America attacked not Saddam Hussein, not repression and certainly not Osama bin Laden. Those three are alive and well. But, according to independent tallies, somewhere between thirty and one hundred thousand people have died from the American invasion of Iraq. Clearly that is who the mighty America attacked, because that is who is dead. The United States has achieved at least ten times the toll from the Twin Towers, and in the wrong country.

When all other justifications failed, our country offered, with one-hand democracy, a gift the Iraqi people never solicited. With the other hand our country delivered chaos, misery and death. Why Iraqis don't revel in these boons and thank us, Allah only knows. Still the United States hunts down and kills those Iraqis with the courage and fortitude to resist our generosity.

But hey - that's the government for you. Dadgum, dadgum gov'mint. Governments are by nature oppresive. Whadda you gonna do?

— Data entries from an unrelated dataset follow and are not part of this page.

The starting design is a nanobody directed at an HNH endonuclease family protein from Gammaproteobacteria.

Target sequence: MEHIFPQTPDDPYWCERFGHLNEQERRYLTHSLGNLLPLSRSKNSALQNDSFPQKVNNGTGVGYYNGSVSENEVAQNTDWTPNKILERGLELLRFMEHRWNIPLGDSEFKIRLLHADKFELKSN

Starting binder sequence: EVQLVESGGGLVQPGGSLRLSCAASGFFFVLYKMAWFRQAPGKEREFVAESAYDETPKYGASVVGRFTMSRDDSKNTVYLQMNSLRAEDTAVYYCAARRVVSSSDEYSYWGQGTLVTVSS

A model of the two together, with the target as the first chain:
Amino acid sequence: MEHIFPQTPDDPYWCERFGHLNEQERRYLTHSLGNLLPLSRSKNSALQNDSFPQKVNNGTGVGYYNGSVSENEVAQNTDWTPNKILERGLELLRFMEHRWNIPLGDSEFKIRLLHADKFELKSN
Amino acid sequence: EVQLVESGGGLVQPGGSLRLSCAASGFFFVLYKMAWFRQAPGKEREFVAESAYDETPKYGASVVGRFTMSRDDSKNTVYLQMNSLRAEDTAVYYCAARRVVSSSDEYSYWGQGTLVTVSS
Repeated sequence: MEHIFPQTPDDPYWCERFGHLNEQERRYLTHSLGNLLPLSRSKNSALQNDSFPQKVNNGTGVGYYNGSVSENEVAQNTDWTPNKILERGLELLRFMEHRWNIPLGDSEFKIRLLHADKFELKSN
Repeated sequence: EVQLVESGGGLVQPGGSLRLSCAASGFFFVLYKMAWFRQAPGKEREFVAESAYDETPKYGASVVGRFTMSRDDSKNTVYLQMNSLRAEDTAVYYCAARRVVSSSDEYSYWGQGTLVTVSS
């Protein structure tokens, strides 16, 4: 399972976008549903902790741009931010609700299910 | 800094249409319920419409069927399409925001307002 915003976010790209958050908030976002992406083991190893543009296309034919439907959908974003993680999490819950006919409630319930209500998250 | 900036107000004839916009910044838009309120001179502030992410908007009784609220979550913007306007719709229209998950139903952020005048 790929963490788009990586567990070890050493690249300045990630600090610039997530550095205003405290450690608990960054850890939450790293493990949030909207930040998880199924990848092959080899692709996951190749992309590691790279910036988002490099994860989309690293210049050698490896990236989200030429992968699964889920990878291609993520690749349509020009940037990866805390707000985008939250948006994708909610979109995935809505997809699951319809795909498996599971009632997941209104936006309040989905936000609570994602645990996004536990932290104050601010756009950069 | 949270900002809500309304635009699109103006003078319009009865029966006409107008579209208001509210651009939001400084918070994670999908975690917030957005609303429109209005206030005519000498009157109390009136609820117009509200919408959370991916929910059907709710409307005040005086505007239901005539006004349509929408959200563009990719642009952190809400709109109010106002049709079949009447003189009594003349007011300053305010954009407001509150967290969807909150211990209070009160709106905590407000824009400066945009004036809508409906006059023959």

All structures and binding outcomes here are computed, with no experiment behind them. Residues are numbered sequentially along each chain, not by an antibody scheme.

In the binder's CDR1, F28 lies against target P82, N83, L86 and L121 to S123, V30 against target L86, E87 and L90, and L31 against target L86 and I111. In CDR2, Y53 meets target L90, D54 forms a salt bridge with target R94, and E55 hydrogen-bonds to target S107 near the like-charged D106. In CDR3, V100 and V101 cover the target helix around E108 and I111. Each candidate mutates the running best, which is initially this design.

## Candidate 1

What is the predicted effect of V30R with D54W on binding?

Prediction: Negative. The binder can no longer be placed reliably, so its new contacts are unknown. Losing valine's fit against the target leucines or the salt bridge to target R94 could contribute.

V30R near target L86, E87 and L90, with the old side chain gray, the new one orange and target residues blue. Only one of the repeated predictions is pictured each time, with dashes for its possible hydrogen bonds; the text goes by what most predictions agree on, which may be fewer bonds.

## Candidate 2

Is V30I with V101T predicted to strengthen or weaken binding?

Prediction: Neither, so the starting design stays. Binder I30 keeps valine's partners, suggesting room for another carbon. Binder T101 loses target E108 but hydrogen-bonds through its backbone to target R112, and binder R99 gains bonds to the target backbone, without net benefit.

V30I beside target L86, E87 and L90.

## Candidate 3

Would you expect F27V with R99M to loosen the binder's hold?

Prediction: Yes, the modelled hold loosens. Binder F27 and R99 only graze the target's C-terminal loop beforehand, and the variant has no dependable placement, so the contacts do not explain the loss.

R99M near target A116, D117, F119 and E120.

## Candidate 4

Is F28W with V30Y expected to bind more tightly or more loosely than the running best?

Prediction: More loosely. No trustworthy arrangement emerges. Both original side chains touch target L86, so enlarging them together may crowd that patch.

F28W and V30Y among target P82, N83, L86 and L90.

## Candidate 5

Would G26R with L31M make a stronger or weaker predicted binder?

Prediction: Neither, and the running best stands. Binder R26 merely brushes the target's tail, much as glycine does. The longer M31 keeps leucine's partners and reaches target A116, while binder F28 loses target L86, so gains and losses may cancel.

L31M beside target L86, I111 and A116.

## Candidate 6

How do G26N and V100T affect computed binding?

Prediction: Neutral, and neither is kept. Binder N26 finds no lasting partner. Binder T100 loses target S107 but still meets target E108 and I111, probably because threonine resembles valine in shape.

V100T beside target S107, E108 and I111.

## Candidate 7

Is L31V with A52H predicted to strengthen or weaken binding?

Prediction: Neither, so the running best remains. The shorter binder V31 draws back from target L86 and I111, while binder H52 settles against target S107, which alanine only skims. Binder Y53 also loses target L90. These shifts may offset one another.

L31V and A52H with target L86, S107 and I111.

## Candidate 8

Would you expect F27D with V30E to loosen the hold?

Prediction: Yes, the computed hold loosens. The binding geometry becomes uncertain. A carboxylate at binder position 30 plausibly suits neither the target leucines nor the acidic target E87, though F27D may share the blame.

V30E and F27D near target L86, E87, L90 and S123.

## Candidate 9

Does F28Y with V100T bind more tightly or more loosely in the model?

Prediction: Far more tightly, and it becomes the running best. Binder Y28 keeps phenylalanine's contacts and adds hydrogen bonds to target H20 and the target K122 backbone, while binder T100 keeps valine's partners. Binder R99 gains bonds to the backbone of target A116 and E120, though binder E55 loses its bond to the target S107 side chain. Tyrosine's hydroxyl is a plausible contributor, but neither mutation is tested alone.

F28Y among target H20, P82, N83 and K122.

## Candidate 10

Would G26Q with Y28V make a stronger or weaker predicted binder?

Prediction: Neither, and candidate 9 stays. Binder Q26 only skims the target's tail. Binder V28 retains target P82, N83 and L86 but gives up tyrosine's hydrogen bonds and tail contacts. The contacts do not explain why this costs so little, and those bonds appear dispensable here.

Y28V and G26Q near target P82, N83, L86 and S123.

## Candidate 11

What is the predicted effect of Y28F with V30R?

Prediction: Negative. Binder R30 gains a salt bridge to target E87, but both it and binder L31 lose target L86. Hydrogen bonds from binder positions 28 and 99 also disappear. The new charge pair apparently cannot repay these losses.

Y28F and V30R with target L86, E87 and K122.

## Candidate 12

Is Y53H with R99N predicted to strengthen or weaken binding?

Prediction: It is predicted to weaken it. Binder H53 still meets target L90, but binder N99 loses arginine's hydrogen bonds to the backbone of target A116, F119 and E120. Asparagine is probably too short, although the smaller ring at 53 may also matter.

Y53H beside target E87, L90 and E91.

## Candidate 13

The American public is the part that gets me. The so-called "pro-lifers" who decry abortion in America have approved with their silence the American rescue of thousands of Iraqi women, children and pregnant women from the travails and joys of life. Of course another huge number of people have been relieved of some of their limbs, a clear rescue from the joys of life but a multiplication of the travails. Politicians never mention the dead and maimed Iraqis, and politicians are our best barometer of public interest; so I have to believe they are a non-issue in our largely Christian society. We Americans have selective courage. We are afraid of being blown up, yet we are unafraid to inflict explosion on others.

We have a president who is publicly repulsed by the sacrilege of using stem cells from a dead fetus, yet he initiated this Iraqi massacre with no good reason, and there is no outrage, no overwhelming rejection of him. Isn't murder a violation of the Ten Commandments? Doesn't God reserve the right of retribution? Aren't we cowardly to allow helpless, inoffensive people to pay the price for our security?

The Attorney General excuses the administration's wire-tap program as worth it, if by chance one important phone call is intercepted. This pathetic mindset projects that anything is alright as long as there is an infinitesimal chance that it will save our sorry butts. I submit that placing such a high value on our sorry butts renders them not worth saving. We no longer breathe the rarefied air of a society striving toward the ideal.

Since we are not a nation of unkind people, as revealed in times of domestic duress, I can see only one explanation: except that we bleed, cry and die in the same way, Iraqis are not like us. We never could terrorize a Christian country of European looking people in this way, because we could relate to them as humans. That would be unconscionable.